After a search of the scientific literature Fred Travis, PhD, Director of the Center for Brain, Consciousness, and Cognition at Maharishi University of Management, reported that physiological measures and first-person descriptions of transcendental experiences and higher states have only been investigated during practice of the Transcendental Meditation (tm) technique.
TM is an effortless technique for automatic self-transcending, different from the other categories of meditation - focused attention or open monitoring. It allows the mind to settle inward beyond thought to experience the source of thought - pure awareness or Transcendental Consciousness.
This is the most silent and peaceful level of consciousness - one's innermost Self.
Dr. Travis discusses a study of descriptions of Transcendental Consciousness from 52 subjects practicing the Transcendental Meditation technique and found that they experienced "a state where thinking, feeling, and individual intention were missing, but Self-awareness remained." A systematic analysis of their experiences revealed three themes: absence of time, space, and body sense.
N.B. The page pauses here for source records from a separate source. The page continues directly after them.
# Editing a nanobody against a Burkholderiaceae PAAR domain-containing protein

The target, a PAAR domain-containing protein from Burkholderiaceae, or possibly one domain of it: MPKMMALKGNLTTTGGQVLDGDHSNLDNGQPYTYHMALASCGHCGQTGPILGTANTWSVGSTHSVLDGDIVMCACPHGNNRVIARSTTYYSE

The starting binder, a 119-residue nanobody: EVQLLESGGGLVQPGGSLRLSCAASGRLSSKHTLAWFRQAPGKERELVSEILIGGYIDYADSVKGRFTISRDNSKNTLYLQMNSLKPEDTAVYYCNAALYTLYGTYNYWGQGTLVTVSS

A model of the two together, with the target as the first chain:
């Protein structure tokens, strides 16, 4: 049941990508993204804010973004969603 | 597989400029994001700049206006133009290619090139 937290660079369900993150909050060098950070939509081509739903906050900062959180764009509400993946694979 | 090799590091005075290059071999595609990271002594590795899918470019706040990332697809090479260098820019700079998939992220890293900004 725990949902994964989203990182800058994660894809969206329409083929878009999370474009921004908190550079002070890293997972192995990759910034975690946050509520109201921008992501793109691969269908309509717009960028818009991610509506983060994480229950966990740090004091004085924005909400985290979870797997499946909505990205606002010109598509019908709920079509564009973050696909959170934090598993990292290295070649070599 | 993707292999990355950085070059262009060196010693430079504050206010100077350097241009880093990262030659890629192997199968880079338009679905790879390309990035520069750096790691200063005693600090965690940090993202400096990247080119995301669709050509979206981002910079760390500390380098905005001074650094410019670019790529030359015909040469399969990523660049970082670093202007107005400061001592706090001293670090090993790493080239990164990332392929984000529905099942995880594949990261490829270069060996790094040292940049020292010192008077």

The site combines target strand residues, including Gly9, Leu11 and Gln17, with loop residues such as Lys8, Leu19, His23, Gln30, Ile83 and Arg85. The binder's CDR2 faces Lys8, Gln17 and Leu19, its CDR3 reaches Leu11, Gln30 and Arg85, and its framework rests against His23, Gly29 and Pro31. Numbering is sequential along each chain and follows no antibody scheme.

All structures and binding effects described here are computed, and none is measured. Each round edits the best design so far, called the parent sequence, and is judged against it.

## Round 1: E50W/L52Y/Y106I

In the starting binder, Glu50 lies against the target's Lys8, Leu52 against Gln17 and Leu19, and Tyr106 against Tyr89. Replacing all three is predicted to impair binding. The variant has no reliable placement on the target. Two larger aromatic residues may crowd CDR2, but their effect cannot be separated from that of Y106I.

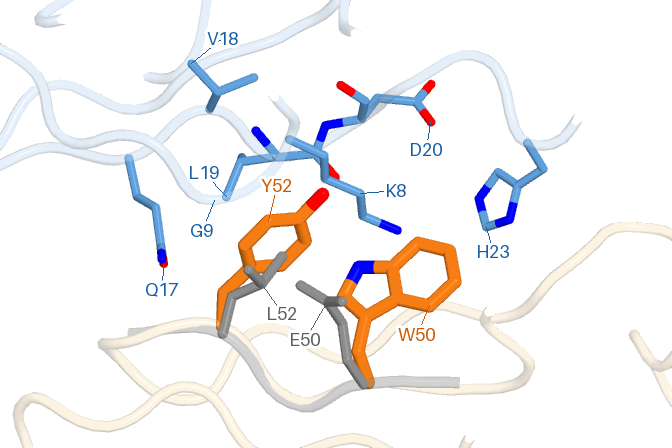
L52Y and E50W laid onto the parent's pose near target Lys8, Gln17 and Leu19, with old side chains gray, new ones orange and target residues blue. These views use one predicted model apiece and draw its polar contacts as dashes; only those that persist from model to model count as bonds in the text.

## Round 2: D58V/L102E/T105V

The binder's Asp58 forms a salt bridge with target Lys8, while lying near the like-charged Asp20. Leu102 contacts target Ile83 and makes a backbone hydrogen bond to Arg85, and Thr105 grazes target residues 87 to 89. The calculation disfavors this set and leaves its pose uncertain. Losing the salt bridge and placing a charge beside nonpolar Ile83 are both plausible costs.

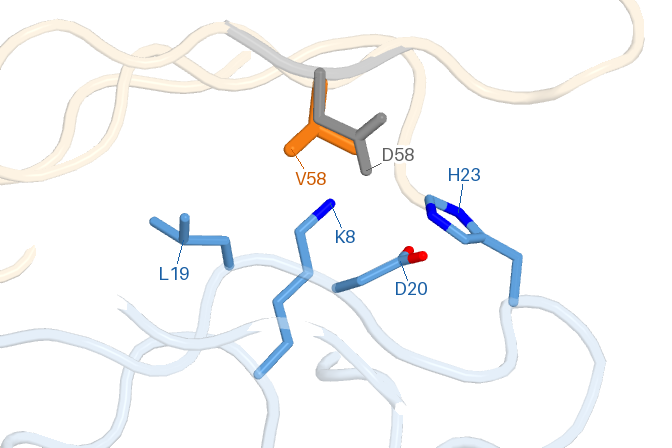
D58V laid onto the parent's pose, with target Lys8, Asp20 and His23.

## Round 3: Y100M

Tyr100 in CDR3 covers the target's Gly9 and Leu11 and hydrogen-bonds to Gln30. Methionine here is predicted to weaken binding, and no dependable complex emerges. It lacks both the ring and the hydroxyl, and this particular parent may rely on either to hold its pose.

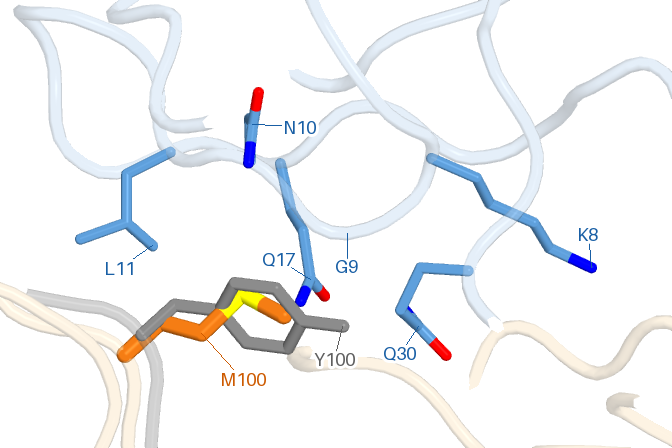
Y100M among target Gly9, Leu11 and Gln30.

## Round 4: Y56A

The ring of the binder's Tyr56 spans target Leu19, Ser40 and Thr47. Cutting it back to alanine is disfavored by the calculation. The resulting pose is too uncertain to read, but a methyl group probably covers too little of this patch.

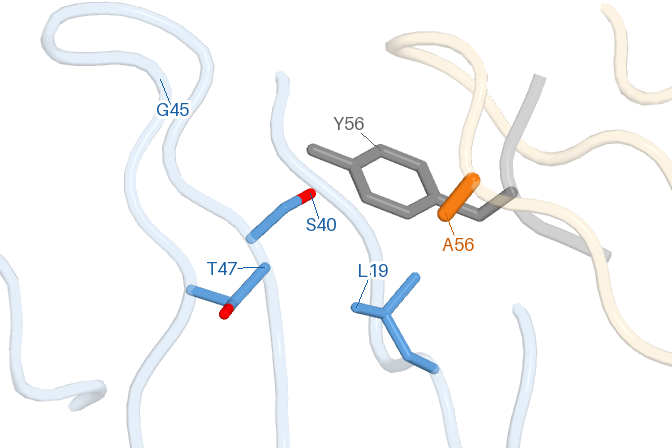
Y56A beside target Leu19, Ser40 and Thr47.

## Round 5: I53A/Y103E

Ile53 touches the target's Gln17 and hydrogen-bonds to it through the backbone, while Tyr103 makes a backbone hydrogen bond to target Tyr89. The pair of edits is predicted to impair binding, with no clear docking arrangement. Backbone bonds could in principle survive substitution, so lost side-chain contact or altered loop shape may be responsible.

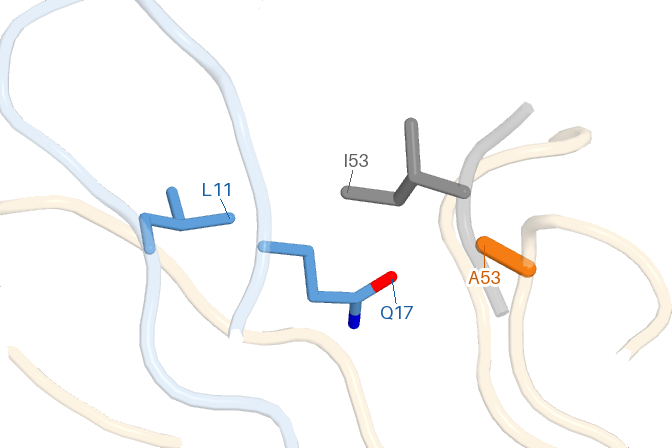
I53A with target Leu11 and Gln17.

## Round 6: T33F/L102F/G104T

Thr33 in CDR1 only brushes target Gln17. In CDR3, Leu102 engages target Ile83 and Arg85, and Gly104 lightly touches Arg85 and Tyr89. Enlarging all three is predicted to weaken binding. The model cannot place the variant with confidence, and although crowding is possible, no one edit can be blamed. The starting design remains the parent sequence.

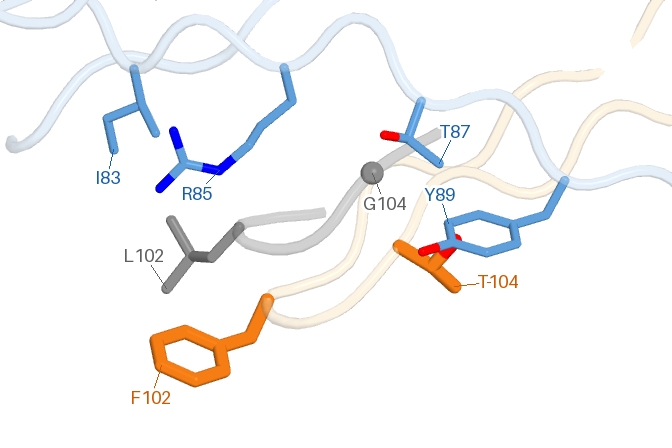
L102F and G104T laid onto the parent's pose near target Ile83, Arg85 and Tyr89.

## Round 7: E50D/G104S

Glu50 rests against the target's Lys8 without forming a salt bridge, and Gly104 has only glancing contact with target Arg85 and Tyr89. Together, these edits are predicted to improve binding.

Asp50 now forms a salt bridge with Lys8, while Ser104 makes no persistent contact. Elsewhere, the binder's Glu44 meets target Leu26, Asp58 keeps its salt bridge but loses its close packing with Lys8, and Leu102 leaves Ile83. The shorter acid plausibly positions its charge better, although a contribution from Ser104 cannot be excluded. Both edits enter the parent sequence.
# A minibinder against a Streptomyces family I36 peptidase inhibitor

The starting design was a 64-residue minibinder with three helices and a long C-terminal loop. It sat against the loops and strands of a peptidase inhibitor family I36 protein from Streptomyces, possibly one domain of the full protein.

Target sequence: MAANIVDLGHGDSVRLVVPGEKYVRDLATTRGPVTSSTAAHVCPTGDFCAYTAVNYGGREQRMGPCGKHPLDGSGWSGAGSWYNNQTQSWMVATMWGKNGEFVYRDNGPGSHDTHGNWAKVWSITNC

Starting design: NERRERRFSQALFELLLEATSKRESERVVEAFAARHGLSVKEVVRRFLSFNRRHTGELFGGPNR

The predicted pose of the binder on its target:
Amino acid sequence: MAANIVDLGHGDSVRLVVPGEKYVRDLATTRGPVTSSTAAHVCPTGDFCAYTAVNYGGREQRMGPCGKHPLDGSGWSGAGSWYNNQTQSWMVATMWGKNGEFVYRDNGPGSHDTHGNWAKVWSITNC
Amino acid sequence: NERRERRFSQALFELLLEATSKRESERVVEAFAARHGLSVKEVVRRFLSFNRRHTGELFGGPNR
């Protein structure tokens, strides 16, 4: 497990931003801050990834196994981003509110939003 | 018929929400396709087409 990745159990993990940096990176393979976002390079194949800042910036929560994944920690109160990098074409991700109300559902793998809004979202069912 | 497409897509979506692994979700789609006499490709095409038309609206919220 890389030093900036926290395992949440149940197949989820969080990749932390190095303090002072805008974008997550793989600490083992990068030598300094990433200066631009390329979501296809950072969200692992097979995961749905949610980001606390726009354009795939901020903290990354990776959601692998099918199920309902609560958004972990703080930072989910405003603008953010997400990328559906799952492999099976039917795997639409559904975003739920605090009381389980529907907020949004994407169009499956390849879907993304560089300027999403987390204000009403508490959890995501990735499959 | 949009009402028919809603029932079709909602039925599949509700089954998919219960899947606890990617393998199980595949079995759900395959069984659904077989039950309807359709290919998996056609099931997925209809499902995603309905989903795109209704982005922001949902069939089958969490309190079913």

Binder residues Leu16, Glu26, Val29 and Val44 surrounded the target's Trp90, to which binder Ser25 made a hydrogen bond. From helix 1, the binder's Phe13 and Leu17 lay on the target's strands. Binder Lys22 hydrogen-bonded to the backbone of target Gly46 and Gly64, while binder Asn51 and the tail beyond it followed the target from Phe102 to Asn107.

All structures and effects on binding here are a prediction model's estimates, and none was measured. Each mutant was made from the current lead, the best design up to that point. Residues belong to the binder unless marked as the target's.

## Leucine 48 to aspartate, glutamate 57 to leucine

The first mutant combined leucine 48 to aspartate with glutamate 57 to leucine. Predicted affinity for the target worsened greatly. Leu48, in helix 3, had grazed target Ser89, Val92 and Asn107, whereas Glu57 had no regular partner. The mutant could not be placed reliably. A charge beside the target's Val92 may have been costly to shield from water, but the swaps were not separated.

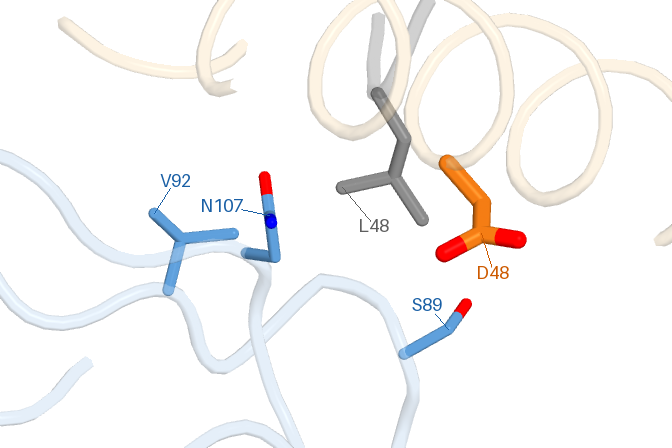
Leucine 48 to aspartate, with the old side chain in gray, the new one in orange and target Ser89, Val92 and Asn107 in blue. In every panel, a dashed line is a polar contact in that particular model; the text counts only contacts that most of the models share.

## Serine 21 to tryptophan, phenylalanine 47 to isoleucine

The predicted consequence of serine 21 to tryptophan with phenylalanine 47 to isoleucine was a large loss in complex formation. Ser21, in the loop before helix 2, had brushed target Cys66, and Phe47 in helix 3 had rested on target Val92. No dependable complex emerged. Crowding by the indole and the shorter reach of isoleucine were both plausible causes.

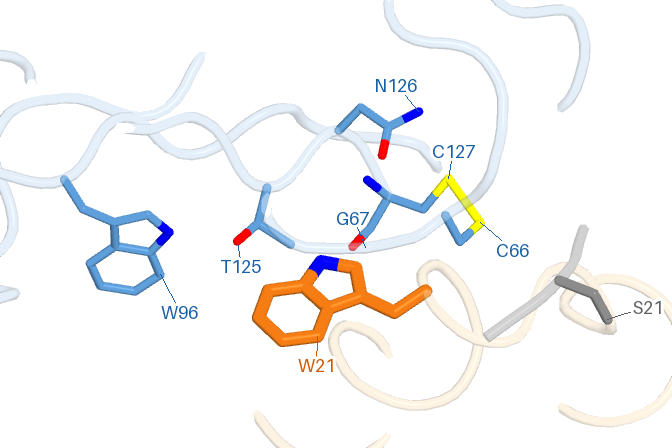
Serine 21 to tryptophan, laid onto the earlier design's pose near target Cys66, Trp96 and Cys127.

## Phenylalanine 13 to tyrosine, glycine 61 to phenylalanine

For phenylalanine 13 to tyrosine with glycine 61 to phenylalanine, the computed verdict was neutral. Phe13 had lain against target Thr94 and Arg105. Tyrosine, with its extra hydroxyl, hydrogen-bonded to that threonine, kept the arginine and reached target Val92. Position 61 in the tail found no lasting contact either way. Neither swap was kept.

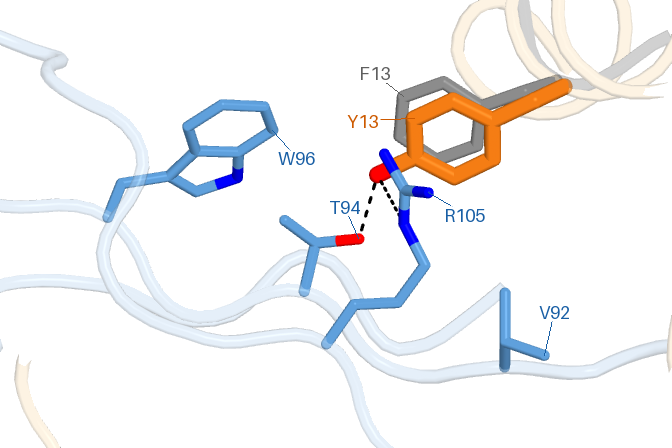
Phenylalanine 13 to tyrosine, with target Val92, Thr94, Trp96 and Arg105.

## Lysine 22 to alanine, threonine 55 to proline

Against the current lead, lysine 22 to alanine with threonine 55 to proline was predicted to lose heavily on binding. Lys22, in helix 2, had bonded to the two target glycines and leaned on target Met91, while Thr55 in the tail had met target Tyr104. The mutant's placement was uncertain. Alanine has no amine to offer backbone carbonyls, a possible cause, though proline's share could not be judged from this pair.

Dr. Travis further explains that with regular meditation, experiences of Transcendental Consciousness begin to co-exist with sleeping, dreaming, and even while one is awake. This state is called Cosmic Consciousness, in the Vedic tradition. The paper presents first-person accounts followed by an overview of the physiological patterns associated with Cosmic Consciousness.
The study has been published in Annals of the New York Academy of Sciences.